Foodistan, première œuvre en français de la collection, est une novella audacieuse signée Ketty Steward. Alliant récits courts, poésie en vers libres et recettes inspirées d’univers science-fictionnels (Dune de Frank Herbert, Les Dépossédés d’Ursula K. Le Guin, ou encore Le Monde vert de Brian Aldiss) l’autrice dépeint un futur post-apocalyptique où pandémies, effondrement climatique et crises économiques ont mené à une « faim du monde ». Dans cette société, de nouveaux régimes alimentaires (panivores, soupeux, pastavores…) redéfinissent les modes de vie, et le langage évolue avec des jeux de mots subversifs : « crise » devient « cerise », l’apocalypse se mue en « apérolypse ». À travers le personnage de Maelle Aromy, artisane serrurière et autrice d’un livre de recettes sociologiques, Ketty Steward dresse une critique incisive des dérives sociétales contemporaines et des mécanismes de domination et de contrôle. L’alternance entre dystopie, poésie et humour noir confère une profondeur unique à cette œuvre, qui joue avec les codes de la science-fiction pour mieux interroger notre époque.

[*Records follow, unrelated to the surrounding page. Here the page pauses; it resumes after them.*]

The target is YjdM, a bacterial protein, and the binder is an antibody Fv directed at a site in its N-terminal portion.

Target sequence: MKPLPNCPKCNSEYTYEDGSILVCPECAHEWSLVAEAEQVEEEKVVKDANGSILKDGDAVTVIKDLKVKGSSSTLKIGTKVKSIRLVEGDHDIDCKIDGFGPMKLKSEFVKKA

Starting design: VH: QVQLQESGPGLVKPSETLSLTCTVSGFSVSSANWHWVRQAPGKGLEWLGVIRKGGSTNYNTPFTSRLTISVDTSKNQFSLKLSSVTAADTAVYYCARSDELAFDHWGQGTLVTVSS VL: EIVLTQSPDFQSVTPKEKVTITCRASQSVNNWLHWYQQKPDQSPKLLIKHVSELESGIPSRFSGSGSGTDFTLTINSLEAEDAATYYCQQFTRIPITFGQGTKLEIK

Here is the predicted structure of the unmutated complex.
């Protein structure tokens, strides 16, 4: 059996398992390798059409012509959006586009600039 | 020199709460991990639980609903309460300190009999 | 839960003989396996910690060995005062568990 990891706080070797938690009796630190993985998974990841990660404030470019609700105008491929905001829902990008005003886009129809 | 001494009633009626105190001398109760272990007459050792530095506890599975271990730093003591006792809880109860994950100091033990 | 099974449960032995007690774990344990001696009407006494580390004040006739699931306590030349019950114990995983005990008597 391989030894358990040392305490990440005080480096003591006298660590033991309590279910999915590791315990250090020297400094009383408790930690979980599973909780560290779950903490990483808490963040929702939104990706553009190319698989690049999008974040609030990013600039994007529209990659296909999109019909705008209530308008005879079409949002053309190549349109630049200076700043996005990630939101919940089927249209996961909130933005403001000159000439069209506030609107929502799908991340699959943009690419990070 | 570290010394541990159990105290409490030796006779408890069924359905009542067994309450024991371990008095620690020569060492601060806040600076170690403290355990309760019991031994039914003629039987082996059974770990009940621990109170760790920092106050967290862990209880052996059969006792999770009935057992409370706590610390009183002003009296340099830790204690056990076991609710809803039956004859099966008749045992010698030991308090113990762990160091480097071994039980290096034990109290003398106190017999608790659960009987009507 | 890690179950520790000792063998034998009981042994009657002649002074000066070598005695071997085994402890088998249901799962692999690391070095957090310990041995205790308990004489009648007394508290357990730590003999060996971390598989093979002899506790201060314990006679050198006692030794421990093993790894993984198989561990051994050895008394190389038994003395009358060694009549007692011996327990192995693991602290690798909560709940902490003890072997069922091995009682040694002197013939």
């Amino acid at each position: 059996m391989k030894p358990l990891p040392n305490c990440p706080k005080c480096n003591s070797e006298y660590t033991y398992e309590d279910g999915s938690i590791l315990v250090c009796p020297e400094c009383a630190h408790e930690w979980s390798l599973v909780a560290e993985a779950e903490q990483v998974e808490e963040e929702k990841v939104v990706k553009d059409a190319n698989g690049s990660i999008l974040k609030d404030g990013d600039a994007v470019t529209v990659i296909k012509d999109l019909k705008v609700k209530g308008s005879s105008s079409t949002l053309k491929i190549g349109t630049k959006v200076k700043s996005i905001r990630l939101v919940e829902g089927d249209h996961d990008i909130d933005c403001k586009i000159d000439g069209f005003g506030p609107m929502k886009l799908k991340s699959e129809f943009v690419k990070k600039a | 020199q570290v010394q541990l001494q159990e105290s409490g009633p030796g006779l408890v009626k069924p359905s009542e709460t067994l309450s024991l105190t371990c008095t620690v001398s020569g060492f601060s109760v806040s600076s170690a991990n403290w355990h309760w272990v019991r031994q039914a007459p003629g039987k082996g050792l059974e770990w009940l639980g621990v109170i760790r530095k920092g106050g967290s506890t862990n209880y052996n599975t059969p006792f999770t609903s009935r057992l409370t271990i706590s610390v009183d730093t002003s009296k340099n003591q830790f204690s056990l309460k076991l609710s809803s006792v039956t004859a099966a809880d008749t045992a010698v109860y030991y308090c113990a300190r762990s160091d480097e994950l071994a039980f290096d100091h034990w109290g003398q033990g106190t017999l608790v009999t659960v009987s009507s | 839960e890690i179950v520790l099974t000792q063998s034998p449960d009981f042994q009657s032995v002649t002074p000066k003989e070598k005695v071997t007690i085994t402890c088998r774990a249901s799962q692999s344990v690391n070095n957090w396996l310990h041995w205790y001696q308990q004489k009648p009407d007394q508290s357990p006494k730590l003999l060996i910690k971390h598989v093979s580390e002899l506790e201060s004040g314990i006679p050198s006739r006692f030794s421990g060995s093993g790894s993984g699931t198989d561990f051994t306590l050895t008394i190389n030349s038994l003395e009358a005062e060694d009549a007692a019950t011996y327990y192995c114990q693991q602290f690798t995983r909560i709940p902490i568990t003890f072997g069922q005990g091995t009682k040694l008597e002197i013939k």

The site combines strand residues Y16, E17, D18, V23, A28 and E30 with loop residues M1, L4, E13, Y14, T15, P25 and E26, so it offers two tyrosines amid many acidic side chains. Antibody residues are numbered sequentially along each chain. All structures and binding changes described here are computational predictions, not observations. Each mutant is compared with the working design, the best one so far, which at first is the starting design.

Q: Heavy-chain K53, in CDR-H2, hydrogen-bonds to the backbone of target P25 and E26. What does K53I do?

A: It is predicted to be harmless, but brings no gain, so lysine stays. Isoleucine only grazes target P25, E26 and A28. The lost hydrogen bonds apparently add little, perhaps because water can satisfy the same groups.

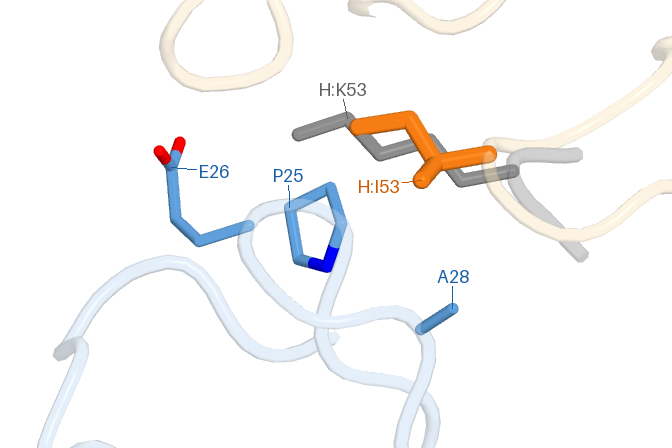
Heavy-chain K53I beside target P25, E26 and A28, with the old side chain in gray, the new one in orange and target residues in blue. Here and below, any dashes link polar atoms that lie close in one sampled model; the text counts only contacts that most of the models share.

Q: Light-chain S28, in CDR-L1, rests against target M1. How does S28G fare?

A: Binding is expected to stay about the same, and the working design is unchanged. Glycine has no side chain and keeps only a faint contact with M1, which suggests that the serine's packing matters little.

Avec ces trois premiers titres très différents, la collection Récifs offre déjà un panorama varié de voix féminines, le début d’une mosaïque littéraire à découvrir et à savourer. Nul doute que chacun y trouvera de quoi éveiller sa curiosité et nourrir son imagination.
Un extrait
Les tournois publics de marmithon, populaires, étaient diffusés deux fois par an dans les menus spectacles des plateaux gratuits et Maelle n’en manquait pas un.
Elle ignorait qu’il existait aussi des compétitions privées, vraisemblablement réservées aux mieux nourris, mais probablement pas aux seuls membres du Gratin. Colin ne lui aurait pas offert l’invitation.
Maelle troqua sa salopette grise de serrurière contre une combi fluide, beige clair, un bon compromis entre les blancs du Gratin et des Mousseux et les couleurs vives habituelles à la Macédoine assumée.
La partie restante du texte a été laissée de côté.